**WORK ORDER**
In how many lines of the data does the word "protein" appear? Give the number by itself.

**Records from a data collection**
• • •
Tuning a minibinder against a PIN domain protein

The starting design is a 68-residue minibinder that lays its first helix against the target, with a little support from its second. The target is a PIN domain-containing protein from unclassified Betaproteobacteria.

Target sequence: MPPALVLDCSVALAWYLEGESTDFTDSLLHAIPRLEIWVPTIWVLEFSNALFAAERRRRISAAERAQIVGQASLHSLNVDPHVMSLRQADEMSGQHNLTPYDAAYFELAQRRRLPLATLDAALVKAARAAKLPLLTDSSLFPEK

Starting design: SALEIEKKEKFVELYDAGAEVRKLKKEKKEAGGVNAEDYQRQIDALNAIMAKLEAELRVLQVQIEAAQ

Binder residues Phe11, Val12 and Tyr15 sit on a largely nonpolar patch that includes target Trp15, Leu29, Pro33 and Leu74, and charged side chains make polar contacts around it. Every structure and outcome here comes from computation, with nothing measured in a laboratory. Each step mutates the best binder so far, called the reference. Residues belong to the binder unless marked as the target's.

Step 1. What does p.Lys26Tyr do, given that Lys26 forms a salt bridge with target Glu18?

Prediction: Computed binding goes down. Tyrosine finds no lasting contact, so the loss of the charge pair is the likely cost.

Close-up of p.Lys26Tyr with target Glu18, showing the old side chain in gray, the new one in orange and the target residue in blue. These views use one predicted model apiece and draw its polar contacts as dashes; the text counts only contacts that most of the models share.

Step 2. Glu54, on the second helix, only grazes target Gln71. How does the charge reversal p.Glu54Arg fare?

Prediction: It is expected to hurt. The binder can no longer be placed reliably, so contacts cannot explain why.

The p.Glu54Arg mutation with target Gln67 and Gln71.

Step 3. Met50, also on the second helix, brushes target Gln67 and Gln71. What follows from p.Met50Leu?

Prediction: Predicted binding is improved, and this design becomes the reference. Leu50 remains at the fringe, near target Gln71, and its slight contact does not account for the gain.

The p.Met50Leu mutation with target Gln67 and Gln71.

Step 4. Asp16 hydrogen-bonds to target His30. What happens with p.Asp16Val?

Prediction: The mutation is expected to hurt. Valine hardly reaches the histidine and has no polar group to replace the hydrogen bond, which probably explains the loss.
• • •
**OUTPUT BELOW**
2